[Data for analysis — start]

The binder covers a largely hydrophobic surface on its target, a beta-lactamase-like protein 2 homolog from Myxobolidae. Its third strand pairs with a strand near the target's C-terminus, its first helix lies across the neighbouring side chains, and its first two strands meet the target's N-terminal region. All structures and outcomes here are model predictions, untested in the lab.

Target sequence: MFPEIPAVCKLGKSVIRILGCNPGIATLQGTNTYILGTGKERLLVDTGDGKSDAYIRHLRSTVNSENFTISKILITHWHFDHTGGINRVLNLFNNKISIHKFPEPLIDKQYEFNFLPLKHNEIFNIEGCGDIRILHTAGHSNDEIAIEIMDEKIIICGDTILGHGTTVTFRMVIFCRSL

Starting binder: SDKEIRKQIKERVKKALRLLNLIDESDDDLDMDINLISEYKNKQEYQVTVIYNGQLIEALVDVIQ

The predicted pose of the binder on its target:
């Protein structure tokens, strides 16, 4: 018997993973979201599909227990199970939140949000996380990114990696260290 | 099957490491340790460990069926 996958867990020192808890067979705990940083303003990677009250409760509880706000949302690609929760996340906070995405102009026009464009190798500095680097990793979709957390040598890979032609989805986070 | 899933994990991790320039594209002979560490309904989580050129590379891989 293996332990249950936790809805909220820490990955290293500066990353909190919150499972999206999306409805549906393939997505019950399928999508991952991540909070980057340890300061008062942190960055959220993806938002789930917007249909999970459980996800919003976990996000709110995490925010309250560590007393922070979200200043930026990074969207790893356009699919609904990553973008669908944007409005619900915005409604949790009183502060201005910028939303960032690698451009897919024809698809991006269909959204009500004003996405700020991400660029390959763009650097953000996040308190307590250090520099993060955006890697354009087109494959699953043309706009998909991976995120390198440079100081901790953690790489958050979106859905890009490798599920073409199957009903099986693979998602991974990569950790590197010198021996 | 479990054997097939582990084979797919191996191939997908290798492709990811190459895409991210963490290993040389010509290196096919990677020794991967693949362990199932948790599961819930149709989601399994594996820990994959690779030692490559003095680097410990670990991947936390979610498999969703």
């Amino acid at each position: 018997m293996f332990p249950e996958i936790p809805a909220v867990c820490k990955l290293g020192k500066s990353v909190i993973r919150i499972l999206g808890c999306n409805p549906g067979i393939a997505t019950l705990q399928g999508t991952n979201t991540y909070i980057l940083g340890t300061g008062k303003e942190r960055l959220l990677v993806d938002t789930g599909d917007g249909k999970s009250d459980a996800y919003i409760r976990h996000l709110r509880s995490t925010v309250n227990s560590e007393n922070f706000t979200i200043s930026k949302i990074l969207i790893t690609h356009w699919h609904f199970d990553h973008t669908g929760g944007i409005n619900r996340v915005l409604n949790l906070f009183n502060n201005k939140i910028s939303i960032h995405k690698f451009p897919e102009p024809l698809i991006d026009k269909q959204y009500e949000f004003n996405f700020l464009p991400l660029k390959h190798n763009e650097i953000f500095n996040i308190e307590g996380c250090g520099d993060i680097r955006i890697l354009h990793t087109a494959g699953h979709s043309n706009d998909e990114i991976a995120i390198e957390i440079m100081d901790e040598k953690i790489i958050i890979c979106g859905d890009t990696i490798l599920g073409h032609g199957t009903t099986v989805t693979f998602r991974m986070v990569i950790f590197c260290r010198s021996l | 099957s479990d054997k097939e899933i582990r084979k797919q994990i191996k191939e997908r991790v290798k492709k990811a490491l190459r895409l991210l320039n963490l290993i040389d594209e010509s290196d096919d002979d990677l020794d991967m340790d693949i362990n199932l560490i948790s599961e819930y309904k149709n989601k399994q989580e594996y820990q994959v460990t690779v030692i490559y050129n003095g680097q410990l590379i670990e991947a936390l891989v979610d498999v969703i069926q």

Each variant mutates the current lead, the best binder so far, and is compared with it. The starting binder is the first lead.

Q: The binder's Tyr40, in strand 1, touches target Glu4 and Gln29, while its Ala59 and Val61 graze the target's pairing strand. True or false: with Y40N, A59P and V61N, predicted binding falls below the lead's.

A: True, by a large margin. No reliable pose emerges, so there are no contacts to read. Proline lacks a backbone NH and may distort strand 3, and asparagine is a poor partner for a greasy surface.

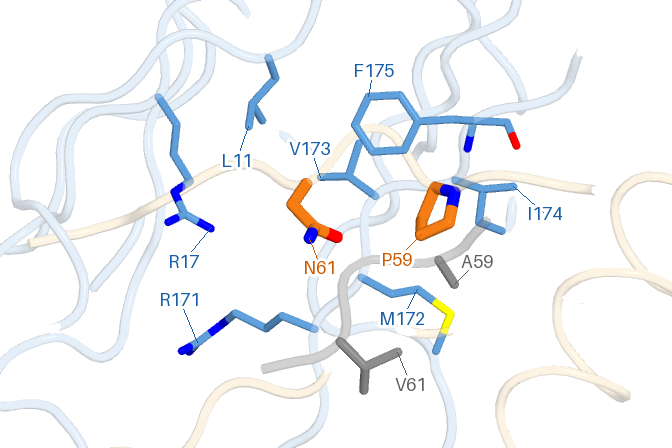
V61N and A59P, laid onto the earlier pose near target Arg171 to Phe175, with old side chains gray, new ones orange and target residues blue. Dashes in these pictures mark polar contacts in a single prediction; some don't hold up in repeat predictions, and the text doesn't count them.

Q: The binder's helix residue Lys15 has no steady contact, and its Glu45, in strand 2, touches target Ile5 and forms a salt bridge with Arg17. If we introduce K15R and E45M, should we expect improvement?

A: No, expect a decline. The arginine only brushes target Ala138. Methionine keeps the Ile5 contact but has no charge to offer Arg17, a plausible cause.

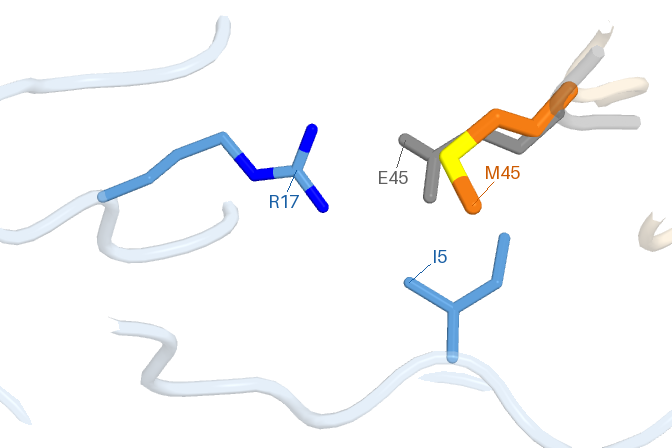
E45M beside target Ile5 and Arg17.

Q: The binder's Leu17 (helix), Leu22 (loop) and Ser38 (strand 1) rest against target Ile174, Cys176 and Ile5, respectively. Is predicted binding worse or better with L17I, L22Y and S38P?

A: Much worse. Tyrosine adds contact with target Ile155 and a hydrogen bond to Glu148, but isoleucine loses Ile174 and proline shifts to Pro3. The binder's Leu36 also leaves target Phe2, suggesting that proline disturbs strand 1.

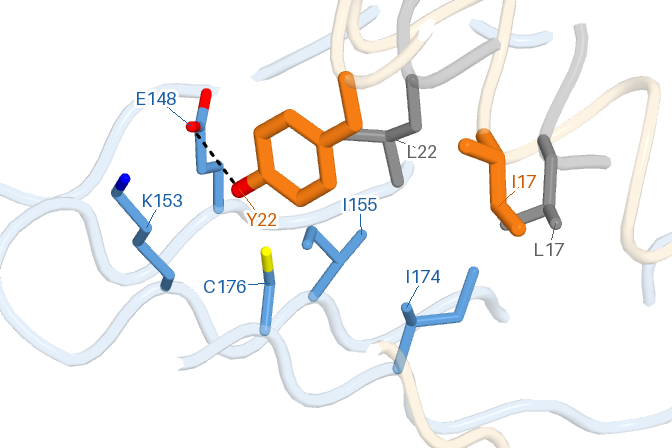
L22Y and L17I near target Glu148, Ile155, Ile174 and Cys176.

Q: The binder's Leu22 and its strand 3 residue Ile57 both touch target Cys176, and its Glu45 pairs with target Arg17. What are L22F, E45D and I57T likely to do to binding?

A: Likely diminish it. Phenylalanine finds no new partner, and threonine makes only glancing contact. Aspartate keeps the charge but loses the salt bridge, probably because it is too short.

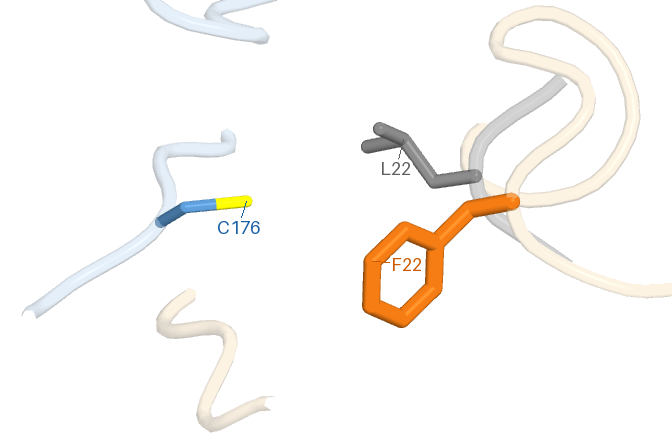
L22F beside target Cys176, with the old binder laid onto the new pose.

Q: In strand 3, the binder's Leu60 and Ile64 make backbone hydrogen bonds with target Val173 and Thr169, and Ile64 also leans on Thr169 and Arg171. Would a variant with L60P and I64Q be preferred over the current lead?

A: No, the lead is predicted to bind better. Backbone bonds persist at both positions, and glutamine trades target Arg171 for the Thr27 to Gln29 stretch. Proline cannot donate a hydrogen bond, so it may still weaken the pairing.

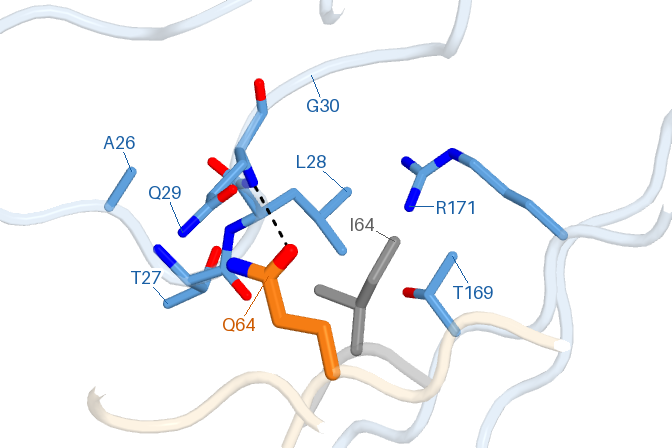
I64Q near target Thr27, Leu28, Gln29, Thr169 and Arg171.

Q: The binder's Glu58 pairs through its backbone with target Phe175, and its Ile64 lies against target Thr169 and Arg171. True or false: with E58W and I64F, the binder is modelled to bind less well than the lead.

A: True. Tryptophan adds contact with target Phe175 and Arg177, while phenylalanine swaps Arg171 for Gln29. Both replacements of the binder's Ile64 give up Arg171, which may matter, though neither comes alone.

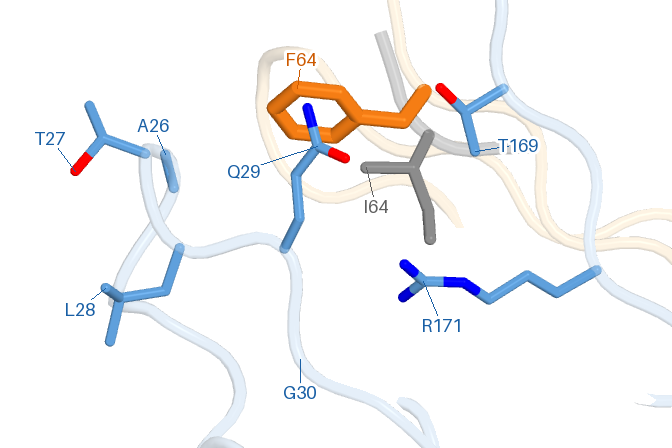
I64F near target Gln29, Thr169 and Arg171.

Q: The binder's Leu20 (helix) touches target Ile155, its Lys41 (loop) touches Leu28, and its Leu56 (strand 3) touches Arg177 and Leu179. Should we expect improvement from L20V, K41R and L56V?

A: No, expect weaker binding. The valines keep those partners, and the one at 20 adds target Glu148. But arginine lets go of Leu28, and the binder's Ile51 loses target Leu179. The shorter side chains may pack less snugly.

[Data for analysis — finish]

§ **Assignment**
From the data above, return exactly the lines from the one with "A: No, the lead" up to and including the one with "I64Q near target". Pictures do not go in the copy.

§ **Answer to the problem**
A: No, the lead is predicted to bind better. Backbone bonds persist at both positions, and glutamine trades target Arg171 for the Thr27 to Gln29 stretch. Proline cannot donate a hydrogen bond, so it may still weaken the pairing.

I64Q near target Thr27, Leu28, Gln29, Thr169 and Arg171.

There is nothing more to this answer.